Multi-network PROFIBUS architectures: Separate DP networks for variable-speed drives and process instrumentation — each on its own interface, each running at optimised baud rates.

Maintenance spare for installed CPU 416-2 systems: An exact part number match preserves the programme, hardware configuration, and communication architecture of the installed system.

FAQ

Q1: What is the difference between the CPU 416-2 (6ES7416-2XN05-0AB0) and the CPU 416-3?

The CPU 416-2 has 5.6MB working memory and two interfaces (MPI/DP + DP). The CPU 416-3 has 3.2MB working memory but adds a third interface (IFM) for direct inter-rack synchronisation. Choose the 416-2 for maximum memory; choose the 416-3 when the third IFM interface is required for the installed system architecture.

Q2: What does the successor 6ES7416-2XP07-0AB0 provide over this unit?

The 6ES7416-2XP07-0AB0 (CPU 416-2, XP07 variant) provides 8MB working memory (4MB code + 4MB data), compared to 5.6MB for this unit. Both carry the same MPI/DP and PROFIBUS DP interface pair and are physically compatible with the same S7-400 racks.

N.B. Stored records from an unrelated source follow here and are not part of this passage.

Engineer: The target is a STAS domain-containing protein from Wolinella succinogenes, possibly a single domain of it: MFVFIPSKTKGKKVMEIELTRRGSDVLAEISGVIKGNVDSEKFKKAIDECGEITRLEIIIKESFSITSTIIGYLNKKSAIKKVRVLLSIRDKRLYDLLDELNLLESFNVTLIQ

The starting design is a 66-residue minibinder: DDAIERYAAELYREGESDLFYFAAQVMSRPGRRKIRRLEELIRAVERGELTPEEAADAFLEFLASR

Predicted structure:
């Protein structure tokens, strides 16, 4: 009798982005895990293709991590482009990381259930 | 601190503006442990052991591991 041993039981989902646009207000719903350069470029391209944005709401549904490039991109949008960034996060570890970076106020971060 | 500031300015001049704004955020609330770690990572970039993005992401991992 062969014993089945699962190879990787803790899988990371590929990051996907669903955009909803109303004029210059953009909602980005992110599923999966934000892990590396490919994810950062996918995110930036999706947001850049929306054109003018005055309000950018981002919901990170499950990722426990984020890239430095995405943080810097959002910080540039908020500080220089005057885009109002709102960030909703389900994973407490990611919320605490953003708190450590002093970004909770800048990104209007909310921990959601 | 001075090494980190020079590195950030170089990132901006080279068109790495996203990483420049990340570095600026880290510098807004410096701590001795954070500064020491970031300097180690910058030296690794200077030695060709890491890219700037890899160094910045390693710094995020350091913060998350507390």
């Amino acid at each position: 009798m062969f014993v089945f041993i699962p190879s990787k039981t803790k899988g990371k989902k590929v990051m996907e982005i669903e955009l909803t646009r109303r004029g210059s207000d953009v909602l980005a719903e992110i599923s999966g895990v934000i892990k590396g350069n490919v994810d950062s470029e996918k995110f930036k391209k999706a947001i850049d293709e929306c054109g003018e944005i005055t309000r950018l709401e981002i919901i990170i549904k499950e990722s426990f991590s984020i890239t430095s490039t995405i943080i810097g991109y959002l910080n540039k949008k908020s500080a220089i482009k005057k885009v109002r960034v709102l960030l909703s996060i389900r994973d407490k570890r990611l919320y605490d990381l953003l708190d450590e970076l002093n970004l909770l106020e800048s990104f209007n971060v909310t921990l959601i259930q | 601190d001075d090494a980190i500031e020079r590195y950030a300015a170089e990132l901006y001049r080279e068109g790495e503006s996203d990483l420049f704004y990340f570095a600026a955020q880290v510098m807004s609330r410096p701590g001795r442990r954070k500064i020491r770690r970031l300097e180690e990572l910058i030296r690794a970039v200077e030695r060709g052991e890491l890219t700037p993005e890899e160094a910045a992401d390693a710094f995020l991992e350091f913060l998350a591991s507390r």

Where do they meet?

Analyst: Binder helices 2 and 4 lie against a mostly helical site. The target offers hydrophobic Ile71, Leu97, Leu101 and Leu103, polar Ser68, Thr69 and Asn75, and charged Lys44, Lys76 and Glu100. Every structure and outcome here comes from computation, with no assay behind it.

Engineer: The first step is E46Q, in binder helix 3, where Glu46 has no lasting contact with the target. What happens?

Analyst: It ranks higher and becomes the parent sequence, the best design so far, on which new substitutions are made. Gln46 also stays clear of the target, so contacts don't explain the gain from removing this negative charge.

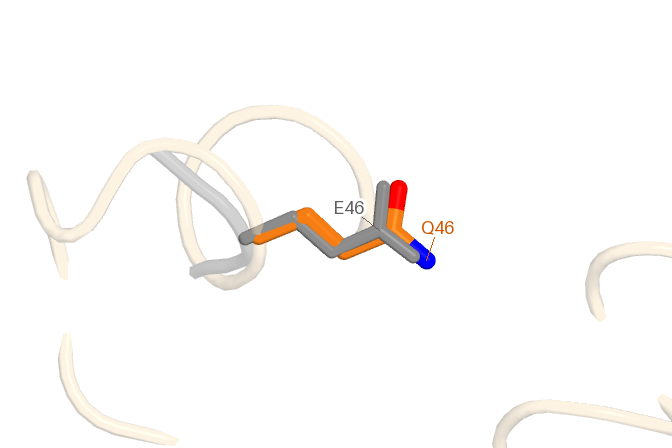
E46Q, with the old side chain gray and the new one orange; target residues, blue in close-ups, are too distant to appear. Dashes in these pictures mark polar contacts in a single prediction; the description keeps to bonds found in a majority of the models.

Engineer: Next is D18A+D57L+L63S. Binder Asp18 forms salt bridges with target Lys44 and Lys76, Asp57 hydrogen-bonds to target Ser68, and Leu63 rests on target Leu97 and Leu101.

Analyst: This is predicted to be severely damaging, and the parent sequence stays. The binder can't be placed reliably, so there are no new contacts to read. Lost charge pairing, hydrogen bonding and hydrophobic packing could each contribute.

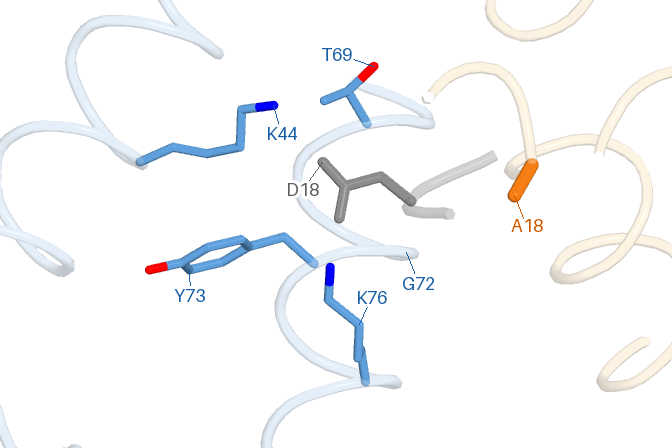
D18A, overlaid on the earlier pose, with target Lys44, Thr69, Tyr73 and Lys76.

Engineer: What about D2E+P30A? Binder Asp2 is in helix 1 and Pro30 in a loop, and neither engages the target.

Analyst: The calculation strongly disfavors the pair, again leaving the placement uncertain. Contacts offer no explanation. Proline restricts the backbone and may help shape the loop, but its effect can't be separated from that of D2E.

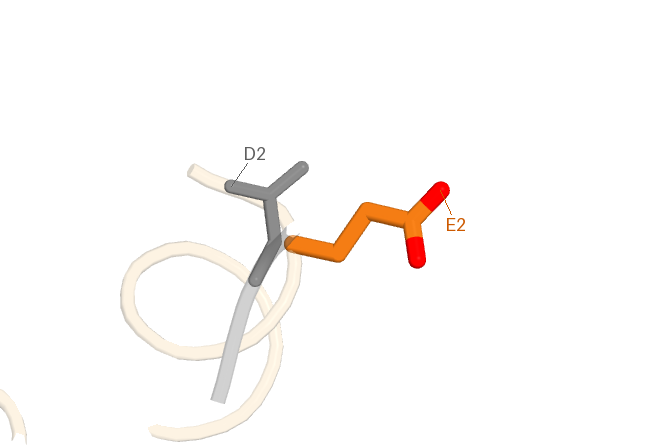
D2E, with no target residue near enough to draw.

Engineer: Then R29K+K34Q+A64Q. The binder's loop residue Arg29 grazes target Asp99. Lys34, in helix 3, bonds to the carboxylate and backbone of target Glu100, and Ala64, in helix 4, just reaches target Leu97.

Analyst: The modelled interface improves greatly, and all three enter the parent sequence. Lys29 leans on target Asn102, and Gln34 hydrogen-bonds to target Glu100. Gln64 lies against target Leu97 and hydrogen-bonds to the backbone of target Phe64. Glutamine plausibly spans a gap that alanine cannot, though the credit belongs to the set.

Q3: Can the CPU 416-2 operate in S7-400H redundant systems?

No. Redundant S7-400H configurations require specifically designated H-class CPUs (CPU 412H, CPU 414H, CPU 417H) with synchronisation module interfaces. The standard CPU 416-2 is for non-redundant S7-400 systems. An H-class CPU must be specified if hot-standby redundancy is required.

Q4: Does this CPU support STEP 7 Classic only, or also TIA Portal?

The CPU 416-2 is programmed with STEP 7 Classic (V5.x). TIA Portal supports standard S7-400 CPUs in certain configurations, but engineering and legacy programme maintenance for installed CPU 416-2 systems is typically done in STEP 7 Classic. Verify TIA Portal compatibility with the specific installed firmware revision.

Q5: What is the significance of the −100ms CiR basic load value?

The negative value indicates that for CiR changes with a basic complexity (no additional I/O bytes), the CPU cycle time can be shortened rather than extended during the reconfiguration event. The 10µs per I/O byte term adds scan time proportionally for each byte of I/O involved in the change. For changes affecting many I/O bytes, the total CiR synchronisation time equals −100ms plus (n × 10µs), where n is the number of I/O bytes.